Calcification of cartilage formed in vitro on calcium polyphosphate bone substitutes is regulated by inorganic polyphosphate.

A major challenge to the successful clinical application of bioengineered cartilage remains its integration to surrounding tissues upon implantation. One way to address this consists of generating biphasic constructs composed of articular cartilage formed in vitro on the top surface and integrated with the porous sub-surface of a bone substitute material – in the case of this study, calcium polyphosphate (CPP). To improve the mechanical integrity of the cartilage–bone substitute interface, attempts have been made to generate a zone of calcified cartilage (ZCC) within the CPP–cartilage interface, thereby mimicking the native joint architecture.
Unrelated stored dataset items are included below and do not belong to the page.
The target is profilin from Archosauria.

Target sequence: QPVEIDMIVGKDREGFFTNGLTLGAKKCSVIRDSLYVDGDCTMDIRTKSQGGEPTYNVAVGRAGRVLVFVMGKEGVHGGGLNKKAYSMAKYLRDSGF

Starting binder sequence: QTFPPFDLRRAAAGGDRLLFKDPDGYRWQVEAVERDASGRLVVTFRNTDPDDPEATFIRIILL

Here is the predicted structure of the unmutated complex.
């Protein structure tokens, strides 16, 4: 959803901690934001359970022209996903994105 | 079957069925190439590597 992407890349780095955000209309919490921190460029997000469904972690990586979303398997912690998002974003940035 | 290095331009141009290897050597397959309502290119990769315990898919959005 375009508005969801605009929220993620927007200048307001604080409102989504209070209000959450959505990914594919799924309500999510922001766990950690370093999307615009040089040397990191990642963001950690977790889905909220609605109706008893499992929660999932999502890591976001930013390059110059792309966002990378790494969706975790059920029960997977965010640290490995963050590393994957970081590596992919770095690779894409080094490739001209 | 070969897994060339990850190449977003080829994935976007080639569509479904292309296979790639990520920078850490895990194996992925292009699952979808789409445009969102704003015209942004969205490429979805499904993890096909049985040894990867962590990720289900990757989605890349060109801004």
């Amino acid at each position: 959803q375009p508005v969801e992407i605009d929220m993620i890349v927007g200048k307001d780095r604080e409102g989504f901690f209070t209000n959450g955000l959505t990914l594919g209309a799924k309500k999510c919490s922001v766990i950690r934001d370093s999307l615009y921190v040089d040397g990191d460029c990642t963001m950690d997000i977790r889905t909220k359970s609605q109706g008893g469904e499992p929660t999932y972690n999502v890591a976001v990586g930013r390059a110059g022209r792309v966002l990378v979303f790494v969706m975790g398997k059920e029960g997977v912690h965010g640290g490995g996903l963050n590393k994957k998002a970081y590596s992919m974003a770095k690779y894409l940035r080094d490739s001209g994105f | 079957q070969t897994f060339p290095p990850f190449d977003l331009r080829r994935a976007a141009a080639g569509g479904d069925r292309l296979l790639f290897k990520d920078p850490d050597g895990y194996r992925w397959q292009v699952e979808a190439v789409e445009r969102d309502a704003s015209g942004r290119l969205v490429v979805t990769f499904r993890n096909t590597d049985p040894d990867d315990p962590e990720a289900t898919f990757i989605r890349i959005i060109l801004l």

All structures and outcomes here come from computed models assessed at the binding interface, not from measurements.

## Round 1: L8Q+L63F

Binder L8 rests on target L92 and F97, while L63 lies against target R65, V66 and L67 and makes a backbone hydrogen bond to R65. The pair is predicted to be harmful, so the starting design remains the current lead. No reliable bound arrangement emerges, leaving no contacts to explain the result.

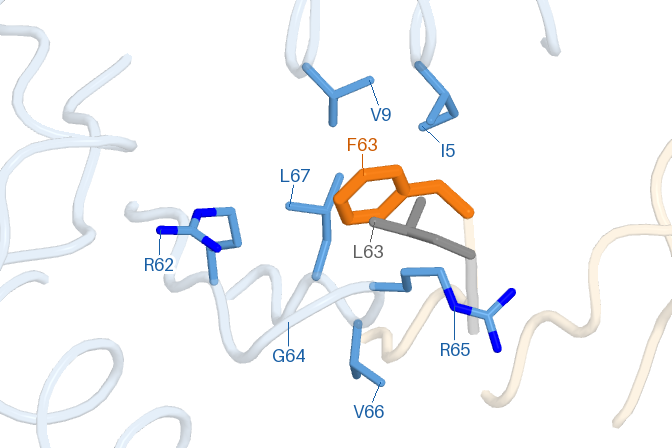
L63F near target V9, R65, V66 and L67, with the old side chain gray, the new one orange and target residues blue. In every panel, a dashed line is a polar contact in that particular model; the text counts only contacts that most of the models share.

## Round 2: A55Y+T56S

The purpose of this work was to establish the effects of the degradation products of CPP on cartilage calcification in order to explain the observed positioning of a ZCC away from the interface junction. It was determined that polyphosphate released from the CPP accumulates within in vitro-grown cartilage and inhibits cartilage calcification in a concentration and chain length (i.e. molecular weight) dependent manner. It was found that this effect is transient as chondrocytes express exopolyphosphatases which hydrolyze polyphosphate to release orthophosphate. Hence, the generation of biphasic constructs with a properly located ZCC will require tailoring of CPP substrates with lower degradation rates or the upregulation of exopolyphosphatases by chondrocytes.